## Action item
What lines below hold the string "from"? Copy them all.

## Source information
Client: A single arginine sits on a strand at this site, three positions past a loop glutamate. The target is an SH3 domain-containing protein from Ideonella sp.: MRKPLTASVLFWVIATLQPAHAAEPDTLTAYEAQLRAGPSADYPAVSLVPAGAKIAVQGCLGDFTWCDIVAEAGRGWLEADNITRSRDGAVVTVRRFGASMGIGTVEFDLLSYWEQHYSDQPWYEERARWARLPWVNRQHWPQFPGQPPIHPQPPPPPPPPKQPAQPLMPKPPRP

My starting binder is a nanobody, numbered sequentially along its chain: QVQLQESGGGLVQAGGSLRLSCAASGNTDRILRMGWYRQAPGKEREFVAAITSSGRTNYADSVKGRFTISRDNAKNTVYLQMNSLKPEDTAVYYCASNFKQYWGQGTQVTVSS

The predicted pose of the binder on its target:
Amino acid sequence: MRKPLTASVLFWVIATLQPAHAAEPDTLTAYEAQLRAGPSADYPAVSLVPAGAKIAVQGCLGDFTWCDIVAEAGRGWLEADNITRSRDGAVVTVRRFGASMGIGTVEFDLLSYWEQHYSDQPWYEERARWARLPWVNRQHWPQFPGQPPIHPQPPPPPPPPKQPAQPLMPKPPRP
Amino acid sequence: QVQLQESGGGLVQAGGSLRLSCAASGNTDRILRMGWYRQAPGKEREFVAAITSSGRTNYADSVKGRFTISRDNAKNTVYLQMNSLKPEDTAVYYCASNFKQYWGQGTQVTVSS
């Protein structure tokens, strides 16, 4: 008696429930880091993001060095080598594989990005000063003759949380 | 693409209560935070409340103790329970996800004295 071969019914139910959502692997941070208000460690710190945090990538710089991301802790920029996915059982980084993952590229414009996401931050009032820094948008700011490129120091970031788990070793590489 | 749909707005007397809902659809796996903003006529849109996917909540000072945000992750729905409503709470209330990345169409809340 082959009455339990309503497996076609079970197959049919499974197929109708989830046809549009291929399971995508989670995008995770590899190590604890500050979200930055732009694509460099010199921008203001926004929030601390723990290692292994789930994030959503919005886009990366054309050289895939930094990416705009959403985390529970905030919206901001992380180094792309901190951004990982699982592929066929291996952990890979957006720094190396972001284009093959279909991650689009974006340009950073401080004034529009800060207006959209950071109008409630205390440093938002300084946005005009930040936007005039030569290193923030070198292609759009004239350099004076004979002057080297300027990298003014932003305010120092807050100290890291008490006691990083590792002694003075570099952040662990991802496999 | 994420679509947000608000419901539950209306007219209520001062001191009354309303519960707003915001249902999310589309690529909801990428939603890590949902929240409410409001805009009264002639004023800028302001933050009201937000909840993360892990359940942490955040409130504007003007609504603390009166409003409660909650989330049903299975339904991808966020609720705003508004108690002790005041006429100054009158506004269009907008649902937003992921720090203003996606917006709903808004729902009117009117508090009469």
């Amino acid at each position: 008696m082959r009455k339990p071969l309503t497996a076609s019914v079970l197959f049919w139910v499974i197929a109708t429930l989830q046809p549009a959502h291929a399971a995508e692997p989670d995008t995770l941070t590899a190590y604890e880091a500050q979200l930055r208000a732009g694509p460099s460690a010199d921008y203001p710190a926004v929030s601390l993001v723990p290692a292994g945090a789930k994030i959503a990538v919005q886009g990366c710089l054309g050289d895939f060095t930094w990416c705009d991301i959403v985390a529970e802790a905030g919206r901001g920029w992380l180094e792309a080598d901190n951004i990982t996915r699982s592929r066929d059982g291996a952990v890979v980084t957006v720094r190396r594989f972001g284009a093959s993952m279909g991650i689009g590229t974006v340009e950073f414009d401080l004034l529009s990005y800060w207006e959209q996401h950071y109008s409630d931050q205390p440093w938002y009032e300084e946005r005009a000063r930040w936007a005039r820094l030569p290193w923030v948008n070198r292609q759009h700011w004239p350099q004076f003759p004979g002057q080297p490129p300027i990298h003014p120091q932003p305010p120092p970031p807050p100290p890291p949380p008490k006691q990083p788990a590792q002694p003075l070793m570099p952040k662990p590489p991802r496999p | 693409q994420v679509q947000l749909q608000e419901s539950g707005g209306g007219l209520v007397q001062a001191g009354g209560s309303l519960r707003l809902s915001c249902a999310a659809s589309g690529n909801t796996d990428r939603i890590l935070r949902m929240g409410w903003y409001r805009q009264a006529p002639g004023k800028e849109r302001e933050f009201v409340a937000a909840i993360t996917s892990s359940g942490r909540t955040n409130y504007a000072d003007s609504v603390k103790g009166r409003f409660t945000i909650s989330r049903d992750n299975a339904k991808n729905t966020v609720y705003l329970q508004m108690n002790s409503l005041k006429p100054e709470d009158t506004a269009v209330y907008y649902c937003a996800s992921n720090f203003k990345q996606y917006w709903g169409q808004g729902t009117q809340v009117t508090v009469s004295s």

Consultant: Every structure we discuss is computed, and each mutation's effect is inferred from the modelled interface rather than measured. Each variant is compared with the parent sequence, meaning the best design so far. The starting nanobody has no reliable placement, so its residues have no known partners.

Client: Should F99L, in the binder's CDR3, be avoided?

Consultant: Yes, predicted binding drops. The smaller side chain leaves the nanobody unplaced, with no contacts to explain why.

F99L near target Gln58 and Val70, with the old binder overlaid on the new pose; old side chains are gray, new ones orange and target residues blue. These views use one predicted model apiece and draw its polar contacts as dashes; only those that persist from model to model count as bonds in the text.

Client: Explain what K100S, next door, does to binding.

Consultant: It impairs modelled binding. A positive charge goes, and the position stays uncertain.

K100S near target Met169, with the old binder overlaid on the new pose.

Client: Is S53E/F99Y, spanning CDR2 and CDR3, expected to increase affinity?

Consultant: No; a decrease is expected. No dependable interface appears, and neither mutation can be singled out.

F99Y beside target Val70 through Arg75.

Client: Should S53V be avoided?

## Solution
Client: A single arginine sits on a strand at this site, three positions past a loop glutamate. The target is an SH3 domain-containing protein from Ideonella sp.: MRKPLTASVLFWVIATLQPAHAAEPDTLTAYEAQLRAGPSADYPAVSLVPAGAKIAVQGCLGDFTWCDIVAEAGRGWLEADNITRSRDGAVVTVRRFGASMGIGTVEFDLLSYWEQHYSDQPWYEERARWARLPWVNRQHWPQFPGQPPIHPQPPPPPPPPKQPAQPLMPKPPRP
Consultant: Every structure we discuss is computed, and each mutation's effect is inferred from the modelled interface rather than measured. Each variant is compared with the parent sequence, meaning the best design so far. The starting nanobody has no reliable placement, so its residues have no known partners.
F99L near target Gln58 and Val70, with the old binder overlaid on the new pose; old side chains are gray, new ones orange and target residues blue. These views use one predicted model apiece and draw its polar contacts as dashes; only those that persist from model to model count as bonds in the text.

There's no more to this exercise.